_PROBLEM DESCRIPTION_
Please give a word-for-word repeat of the line containing "## Variant 6: positions 59 and 103" and all lines that come after it in the entries below, ending at the last line.
------------
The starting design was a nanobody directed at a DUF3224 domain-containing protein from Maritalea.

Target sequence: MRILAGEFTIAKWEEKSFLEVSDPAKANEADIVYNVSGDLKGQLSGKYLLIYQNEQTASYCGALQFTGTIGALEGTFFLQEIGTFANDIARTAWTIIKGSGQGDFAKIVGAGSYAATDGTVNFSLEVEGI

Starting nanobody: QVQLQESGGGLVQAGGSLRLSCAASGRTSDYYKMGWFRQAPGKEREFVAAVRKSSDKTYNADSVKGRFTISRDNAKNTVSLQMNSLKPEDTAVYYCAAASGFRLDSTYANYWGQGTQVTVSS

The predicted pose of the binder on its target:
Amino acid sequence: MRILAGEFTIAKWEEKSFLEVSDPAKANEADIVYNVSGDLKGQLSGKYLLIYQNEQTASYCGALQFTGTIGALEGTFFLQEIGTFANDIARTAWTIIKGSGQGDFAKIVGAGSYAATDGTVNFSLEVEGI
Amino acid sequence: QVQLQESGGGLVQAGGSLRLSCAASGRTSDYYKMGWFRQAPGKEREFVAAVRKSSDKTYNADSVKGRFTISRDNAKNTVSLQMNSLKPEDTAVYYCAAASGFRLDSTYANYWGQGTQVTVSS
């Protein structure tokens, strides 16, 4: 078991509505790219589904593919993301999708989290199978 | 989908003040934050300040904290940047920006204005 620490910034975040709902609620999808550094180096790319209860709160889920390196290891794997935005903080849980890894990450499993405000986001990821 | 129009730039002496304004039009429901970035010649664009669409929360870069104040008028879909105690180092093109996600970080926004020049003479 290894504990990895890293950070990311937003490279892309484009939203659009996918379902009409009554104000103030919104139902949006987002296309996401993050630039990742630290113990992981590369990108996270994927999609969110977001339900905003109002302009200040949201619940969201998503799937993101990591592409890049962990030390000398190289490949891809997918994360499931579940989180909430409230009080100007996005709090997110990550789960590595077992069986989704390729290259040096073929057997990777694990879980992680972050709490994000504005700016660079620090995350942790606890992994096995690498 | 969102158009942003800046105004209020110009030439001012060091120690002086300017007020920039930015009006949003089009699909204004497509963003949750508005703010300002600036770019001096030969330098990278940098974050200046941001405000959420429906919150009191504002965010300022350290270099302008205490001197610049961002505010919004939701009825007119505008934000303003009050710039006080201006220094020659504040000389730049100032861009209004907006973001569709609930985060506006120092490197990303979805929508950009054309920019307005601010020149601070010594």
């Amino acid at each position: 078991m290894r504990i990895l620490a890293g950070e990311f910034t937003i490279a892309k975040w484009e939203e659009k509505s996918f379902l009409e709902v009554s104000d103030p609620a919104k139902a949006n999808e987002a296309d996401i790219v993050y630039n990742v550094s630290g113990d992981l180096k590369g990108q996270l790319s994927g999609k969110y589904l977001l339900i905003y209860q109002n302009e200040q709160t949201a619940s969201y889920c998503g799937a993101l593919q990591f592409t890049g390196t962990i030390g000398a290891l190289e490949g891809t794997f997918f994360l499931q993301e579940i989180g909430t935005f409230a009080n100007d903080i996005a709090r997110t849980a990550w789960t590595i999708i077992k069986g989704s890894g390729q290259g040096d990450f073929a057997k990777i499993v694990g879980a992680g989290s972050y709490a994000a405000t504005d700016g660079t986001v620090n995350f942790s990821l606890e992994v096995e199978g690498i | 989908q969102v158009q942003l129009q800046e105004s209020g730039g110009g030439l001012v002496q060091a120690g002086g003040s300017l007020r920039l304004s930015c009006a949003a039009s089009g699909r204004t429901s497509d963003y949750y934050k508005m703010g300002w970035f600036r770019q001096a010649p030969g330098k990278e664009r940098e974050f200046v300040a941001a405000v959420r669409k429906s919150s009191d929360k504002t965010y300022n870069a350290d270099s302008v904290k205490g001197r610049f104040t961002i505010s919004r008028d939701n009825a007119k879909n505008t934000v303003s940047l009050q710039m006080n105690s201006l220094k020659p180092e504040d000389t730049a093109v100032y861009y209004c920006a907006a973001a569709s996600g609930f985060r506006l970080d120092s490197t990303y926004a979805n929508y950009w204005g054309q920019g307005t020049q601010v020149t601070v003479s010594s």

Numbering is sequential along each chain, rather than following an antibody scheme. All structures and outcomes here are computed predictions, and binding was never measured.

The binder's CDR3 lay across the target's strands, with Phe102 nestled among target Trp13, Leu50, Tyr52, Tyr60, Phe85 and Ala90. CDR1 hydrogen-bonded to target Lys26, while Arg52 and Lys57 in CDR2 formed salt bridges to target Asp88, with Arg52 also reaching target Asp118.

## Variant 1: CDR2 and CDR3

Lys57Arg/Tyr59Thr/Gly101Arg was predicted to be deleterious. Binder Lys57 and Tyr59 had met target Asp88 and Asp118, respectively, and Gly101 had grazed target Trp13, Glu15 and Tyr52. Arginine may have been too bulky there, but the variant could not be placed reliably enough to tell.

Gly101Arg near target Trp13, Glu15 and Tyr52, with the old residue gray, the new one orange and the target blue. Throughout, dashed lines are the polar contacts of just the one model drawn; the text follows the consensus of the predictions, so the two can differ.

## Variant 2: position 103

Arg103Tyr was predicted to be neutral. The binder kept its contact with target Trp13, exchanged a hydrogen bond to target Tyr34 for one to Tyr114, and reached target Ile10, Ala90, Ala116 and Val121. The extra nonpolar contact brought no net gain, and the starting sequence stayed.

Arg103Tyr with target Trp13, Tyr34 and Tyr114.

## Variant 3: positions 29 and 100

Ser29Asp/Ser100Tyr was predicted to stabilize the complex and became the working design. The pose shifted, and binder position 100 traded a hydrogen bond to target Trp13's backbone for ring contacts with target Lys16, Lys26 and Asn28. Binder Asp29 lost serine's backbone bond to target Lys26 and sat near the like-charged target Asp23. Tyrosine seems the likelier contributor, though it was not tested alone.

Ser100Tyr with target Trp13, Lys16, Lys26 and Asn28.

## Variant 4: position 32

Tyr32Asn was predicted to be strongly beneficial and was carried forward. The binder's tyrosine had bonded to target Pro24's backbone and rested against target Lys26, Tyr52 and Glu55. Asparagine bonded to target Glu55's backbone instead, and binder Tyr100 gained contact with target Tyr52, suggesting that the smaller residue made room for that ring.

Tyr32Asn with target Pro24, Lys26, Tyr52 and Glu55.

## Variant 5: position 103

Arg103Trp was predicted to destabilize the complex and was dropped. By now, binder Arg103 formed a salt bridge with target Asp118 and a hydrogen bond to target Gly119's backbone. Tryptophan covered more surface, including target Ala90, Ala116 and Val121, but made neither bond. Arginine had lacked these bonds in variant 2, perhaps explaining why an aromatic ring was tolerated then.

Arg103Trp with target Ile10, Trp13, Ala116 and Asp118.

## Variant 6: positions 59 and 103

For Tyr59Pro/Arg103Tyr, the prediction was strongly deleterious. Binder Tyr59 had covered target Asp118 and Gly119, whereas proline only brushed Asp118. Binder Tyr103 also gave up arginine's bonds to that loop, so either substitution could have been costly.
------------
_WRITTEN SOLUTION_
## Variant 6: positions 59 and 103

For Tyr59Pro/Arg103Tyr, the prediction was strongly deleterious. Binder Tyr59 had covered target Asp118 and Gly119, whereas proline only brushed Asp118. Binder Tyr103 also gave up arginine's bonds to that loop, so either substitution could have been costly.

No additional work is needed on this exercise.